La stratégie nord-américaine a été un succès complet et a constitué un scénario avantageux pour certaines multinationales gazières européennes, pour les grandes compagnies maritimes et les négociants en matières premières, ainsi que pour les banques et les fonds qui espéraient créer un vaste marché du GNL, similaire au marché pétrolier, permettant le développement d'opérations financières. Les contrats signés par les principaux importateurs sont à long terme, entre 20 et 25 ans, mais les prix sont basés sur l'indice TTF ( Title Transfer Facility ). Cet indicateur est formé sur un marché virtuel, géré aux Pays-Bas, où se négocient des contrats au comptant et, surtout, des contrats à terme, avec une participation significative d'agents strictement motivés par des considérations financières, ce qui contribue à conférer à l'indice une forte volatilité.
Ceci explique le manque d'intérêt manifesté par l'Union européenne et les États-Unis pour enquêter sur le sabotage de Nord Stream II, dont le désactivation avait été identifiée comme un objectif majeur par l'administration Biden. Le dédain de l'Europe face à la réduction des achats de GNL auprès de ses anciens principaux partenaires, le Qatar, l'Algérie et le Nigéria, malgré des prix nettement inférieurs à ceux pratiqués aux États-Unis, est compréhensible. Enfin, le silence des autorités de l'Union européenne face à l'augmentation des achats de gaz extrait grâce à une technique interdite par la réglementation européenne ( la fracturation hydraulique ) en raison de ses effets environnementaux et sanitaires est compréhensible.

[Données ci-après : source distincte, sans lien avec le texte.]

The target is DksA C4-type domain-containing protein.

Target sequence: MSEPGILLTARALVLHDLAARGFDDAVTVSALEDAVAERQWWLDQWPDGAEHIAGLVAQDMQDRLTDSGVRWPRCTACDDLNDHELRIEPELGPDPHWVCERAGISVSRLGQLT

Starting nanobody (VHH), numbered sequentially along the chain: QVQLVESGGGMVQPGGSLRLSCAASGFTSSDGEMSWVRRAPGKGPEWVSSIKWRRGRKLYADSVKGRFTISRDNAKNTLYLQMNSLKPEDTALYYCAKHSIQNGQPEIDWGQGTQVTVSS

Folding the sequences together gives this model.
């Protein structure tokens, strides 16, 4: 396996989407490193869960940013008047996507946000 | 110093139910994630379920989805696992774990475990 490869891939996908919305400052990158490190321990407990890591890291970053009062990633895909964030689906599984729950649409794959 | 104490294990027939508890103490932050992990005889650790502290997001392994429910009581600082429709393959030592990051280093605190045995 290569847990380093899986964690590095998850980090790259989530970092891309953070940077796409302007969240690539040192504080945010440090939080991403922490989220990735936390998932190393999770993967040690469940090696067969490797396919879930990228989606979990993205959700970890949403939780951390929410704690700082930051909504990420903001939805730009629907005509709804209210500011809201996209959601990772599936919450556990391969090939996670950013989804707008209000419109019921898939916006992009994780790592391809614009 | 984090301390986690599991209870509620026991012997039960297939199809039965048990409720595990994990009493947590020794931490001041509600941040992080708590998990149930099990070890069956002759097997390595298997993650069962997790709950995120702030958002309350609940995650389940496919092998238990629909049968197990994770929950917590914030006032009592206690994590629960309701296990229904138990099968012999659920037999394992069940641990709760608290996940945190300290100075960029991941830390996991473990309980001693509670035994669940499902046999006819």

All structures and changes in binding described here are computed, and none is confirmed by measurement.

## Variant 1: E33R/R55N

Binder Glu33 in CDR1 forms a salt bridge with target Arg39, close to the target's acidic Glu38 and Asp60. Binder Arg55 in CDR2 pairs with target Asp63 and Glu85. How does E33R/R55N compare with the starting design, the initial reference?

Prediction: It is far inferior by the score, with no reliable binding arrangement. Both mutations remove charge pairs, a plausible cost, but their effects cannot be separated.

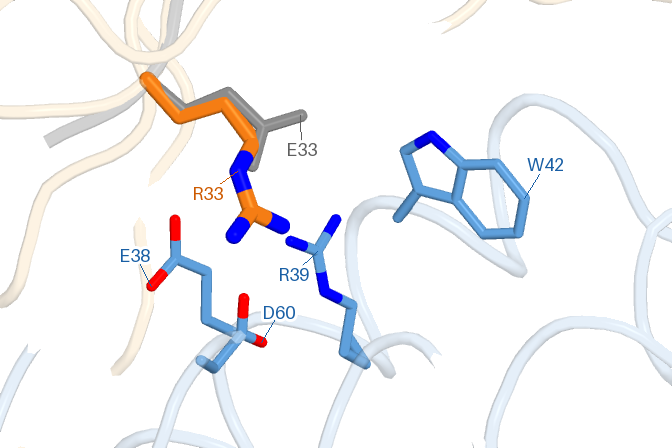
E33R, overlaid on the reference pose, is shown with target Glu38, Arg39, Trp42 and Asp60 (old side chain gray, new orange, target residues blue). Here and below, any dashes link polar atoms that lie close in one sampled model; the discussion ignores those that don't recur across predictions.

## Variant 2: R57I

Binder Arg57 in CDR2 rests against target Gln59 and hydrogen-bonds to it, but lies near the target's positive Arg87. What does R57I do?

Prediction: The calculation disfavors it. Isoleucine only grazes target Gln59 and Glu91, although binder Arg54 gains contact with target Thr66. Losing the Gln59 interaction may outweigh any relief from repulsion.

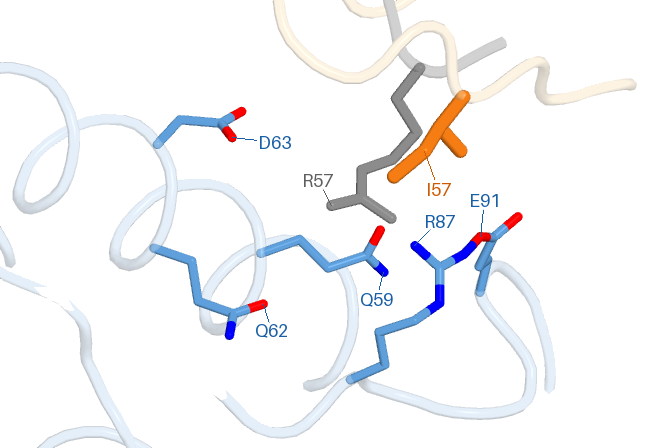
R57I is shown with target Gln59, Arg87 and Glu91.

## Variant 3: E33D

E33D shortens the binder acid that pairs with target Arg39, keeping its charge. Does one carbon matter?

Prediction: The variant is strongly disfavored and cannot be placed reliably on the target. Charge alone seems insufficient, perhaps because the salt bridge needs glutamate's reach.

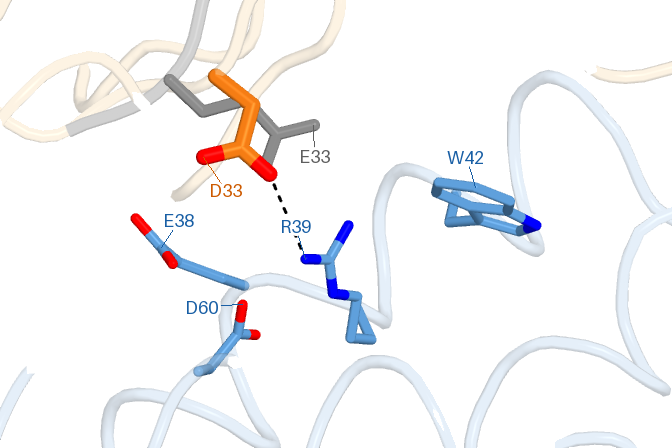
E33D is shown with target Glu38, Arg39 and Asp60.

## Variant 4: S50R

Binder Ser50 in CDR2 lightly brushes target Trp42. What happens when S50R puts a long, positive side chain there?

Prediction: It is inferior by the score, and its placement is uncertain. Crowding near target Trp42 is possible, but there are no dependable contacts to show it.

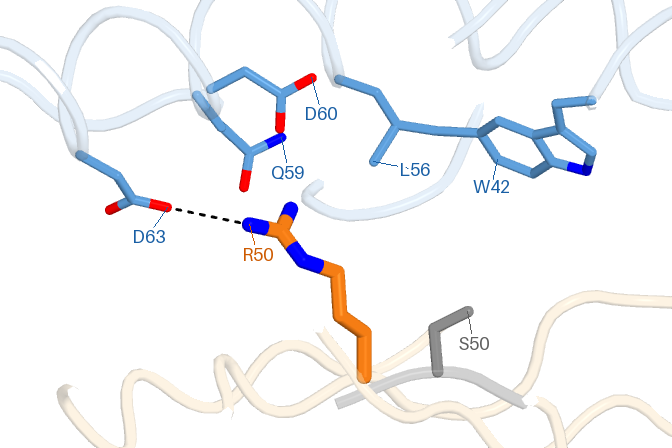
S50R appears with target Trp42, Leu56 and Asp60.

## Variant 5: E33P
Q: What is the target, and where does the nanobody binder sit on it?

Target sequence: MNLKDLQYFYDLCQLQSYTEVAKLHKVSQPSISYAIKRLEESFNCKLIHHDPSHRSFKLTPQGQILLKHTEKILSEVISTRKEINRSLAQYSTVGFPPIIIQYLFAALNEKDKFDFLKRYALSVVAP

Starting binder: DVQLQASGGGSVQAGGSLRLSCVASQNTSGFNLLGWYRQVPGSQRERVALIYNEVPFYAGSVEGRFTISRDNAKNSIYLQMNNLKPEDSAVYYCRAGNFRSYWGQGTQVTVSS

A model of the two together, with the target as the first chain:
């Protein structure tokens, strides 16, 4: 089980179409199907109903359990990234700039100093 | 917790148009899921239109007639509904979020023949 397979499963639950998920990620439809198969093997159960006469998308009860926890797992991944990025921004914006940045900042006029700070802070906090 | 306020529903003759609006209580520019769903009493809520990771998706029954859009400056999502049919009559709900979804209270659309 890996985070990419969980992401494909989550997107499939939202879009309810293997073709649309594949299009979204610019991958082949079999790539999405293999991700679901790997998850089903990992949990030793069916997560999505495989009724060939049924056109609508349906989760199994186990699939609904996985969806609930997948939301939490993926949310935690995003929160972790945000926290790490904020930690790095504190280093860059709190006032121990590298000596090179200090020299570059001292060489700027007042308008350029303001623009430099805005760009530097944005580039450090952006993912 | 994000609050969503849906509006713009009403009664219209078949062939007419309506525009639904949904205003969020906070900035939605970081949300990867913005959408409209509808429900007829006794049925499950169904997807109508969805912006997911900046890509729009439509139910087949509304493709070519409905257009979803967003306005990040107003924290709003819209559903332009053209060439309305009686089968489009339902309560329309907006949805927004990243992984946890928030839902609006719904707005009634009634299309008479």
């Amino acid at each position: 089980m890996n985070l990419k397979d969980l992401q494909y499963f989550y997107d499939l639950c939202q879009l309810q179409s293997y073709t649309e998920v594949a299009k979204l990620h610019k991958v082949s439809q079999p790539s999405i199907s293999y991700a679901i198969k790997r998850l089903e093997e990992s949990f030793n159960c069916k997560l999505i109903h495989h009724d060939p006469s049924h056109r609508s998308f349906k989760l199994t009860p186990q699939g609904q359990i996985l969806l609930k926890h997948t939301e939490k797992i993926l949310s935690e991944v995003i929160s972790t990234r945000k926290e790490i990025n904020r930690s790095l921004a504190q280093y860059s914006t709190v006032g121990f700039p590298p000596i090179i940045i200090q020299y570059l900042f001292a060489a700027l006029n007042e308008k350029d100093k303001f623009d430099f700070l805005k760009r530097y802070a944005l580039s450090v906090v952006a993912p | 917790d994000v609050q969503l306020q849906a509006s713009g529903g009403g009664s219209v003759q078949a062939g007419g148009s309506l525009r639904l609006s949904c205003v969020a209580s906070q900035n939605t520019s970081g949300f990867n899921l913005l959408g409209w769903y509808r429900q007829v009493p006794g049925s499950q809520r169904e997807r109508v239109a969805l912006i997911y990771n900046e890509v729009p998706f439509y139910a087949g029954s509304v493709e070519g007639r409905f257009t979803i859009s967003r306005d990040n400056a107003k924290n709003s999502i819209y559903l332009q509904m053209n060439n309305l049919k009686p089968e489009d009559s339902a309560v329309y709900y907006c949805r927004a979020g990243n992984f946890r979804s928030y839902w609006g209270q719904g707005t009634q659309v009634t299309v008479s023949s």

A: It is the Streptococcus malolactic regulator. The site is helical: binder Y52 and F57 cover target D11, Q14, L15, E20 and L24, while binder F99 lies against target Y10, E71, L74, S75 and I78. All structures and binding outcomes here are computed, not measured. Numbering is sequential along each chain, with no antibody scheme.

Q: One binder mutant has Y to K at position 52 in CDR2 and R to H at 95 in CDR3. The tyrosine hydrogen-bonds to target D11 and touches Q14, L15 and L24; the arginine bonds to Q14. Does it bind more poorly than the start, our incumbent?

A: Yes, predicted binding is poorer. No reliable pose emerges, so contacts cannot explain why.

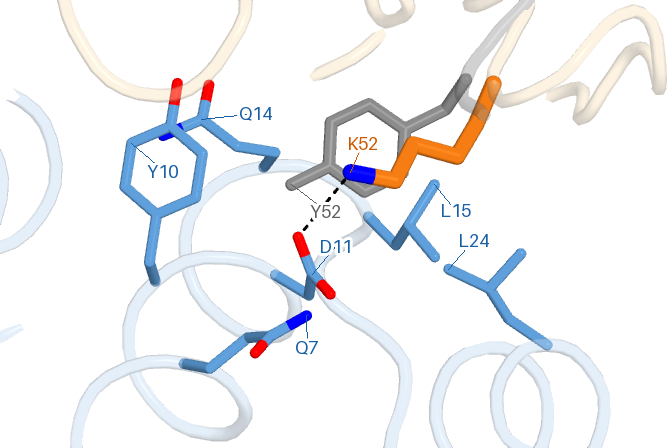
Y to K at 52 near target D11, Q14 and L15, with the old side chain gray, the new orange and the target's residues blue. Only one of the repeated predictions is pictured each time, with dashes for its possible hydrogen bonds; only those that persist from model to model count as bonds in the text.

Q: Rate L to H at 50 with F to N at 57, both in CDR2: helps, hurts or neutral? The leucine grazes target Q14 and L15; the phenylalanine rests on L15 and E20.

Outre cet objectif stratégique, les États-Unis ont conclu un accord commercial très lucratif aux ramifications diverses : les ventes de GNL génèrent un chiffre d'affaires d'environ 30 milliards de dollars, dont plus de la moitié provient d'achats européens. Ces chiffres devraient continuer à croître compte tenu des efforts déployés par la Commission européenne pour perturber davantage les relations commerciales avec la Russie, tandis que l'administration Trump exige publiquement que les pays européens augmentent leurs achats de GNL américain.